Stored records
+===+

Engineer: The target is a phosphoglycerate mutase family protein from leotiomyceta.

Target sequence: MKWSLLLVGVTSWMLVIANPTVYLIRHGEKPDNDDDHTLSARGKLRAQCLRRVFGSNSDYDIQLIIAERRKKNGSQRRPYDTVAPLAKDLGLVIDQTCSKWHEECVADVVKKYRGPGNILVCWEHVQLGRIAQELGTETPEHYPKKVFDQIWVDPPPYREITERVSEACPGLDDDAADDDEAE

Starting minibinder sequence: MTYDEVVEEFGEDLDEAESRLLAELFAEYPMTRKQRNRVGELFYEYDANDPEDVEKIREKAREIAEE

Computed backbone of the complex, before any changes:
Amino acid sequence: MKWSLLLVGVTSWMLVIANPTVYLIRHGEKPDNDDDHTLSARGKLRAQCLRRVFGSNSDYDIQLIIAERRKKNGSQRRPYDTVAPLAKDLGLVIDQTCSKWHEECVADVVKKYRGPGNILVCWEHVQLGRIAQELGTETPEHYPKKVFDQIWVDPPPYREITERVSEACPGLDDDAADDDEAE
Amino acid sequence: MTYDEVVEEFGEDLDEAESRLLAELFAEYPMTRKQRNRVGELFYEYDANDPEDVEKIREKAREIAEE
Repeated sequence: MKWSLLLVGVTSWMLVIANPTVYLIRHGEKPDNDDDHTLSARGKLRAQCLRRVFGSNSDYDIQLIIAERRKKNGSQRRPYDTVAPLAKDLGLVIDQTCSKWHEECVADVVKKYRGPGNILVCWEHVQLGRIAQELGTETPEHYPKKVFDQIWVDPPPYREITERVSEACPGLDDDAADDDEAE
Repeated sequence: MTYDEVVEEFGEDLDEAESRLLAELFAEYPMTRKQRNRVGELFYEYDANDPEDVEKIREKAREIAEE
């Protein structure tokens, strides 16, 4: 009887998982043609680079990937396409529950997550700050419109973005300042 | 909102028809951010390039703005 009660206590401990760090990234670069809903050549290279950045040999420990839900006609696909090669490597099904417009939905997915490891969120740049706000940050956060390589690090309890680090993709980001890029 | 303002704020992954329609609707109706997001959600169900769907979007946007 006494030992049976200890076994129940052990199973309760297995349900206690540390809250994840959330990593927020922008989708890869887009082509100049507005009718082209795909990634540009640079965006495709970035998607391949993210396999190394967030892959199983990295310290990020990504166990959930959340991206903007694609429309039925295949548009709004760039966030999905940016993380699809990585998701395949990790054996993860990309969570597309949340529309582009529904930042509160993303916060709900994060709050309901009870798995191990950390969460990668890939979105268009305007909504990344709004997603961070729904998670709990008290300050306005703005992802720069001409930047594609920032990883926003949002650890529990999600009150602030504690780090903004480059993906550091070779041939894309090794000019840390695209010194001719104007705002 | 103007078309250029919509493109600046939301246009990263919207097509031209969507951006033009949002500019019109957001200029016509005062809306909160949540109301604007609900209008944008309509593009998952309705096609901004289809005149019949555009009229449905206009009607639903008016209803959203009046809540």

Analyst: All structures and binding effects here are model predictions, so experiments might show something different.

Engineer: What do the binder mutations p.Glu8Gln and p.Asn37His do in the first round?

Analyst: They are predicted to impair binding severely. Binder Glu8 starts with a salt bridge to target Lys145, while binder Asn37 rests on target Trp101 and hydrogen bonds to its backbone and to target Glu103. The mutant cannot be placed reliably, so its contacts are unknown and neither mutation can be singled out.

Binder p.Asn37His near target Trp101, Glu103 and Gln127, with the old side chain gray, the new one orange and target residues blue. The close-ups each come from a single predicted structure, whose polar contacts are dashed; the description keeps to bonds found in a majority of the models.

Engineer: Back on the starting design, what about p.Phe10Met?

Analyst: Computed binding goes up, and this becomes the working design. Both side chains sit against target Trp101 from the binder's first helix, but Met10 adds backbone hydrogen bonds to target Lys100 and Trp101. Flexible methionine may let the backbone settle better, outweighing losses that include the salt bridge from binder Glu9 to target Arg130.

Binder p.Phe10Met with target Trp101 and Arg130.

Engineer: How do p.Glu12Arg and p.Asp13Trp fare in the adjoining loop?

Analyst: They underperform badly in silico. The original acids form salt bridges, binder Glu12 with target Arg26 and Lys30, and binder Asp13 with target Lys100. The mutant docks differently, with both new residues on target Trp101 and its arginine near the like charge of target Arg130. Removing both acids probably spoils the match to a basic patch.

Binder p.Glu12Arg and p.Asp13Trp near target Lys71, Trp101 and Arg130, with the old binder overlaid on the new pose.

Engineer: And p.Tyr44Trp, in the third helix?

+===+

Please return the lines above that run from the line containing "Computed backbone of" to the line containing "Analyst: All structures", inclusive, exactly and with no other lines.

= EXERCISE OUTPUT =
Computed backbone of the complex, before any changes:
Amino acid sequence: MKWSLLLVGVTSWMLVIANPTVYLIRHGEKPDNDDDHTLSARGKLRAQCLRRVFGSNSDYDIQLIIAERRKKNGSQRRPYDTVAPLAKDLGLVIDQTCSKWHEECVADVVKKYRGPGNILVCWEHVQLGRIAQELGTETPEHYPKKVFDQIWVDPPPYREITERVSEACPGLDDDAADDDEAE
Amino acid sequence: MTYDEVVEEFGEDLDEAESRLLAELFAEYPMTRKQRNRVGELFYEYDANDPEDVEKIREKAREIAEE
Repeated sequence: MKWSLLLVGVTSWMLVIANPTVYLIRHGEKPDNDDDHTLSARGKLRAQCLRRVFGSNSDYDIQLIIAERRKKNGSQRRPYDTVAPLAKDLGLVIDQTCSKWHEECVADVVKKYRGPGNILVCWEHVQLGRIAQELGTETPEHYPKKVFDQIWVDPPPYREITERVSEACPGLDDDAADDDEAE
Repeated sequence: MTYDEVVEEFGEDLDEAESRLLAELFAEYPMTRKQRNRVGELFYEYDANDPEDVEKIREKAREIAEE
């Protein structure tokens, strides 16, 4: 009887998982043609680079990937396409529950997550700050419109973005300042 | 909102028809951010390039703005 009660206590401990760090990234670069809903050549290279950045040999420990839900006609696909090669490597099904417009939905997915490891969120740049706000940050956060390589690090309890680090993709980001890029 | 303002704020992954329609609707109706997001959600169900769907979007946007 006494030992049976200890076994129940052990199973309760297995349900206690540390809250994840959330990593927020922008989708890869887009082509100049507005009718082209795909990634540009640079965006495709970035998607391949993210396999190394967030892959199983990295310290990020990504166990959930959340991206903007694609429309039925295949548009709004760039966030999905940016993380699809990585998701395949990790054996993860990309969570597309949340529309582009529904930042509160993303916060709900994060709050309901009870798995191990950390969460990668890939979105268009305007909504990344709004997603961070729904998670709990008290300050306005703005992802720069001409930047594609920032990883926003949002650890529990999600009150602030504690780090903004480059993906550091070779041939894309090794000019840390695209010194001719104007705002 | 103007078309250029919509493109600046939301246009990263919207097509031209969507951006033009949002500019019109957001200029016509005062809306909160949540109301604007609900209008944008309509593009998952309705096609901004289809005149019949555009009229449905206009009607639903008016209803959203009046809540």

Analyst: All structures and binding effects here are model predictions, so experiments might show something different.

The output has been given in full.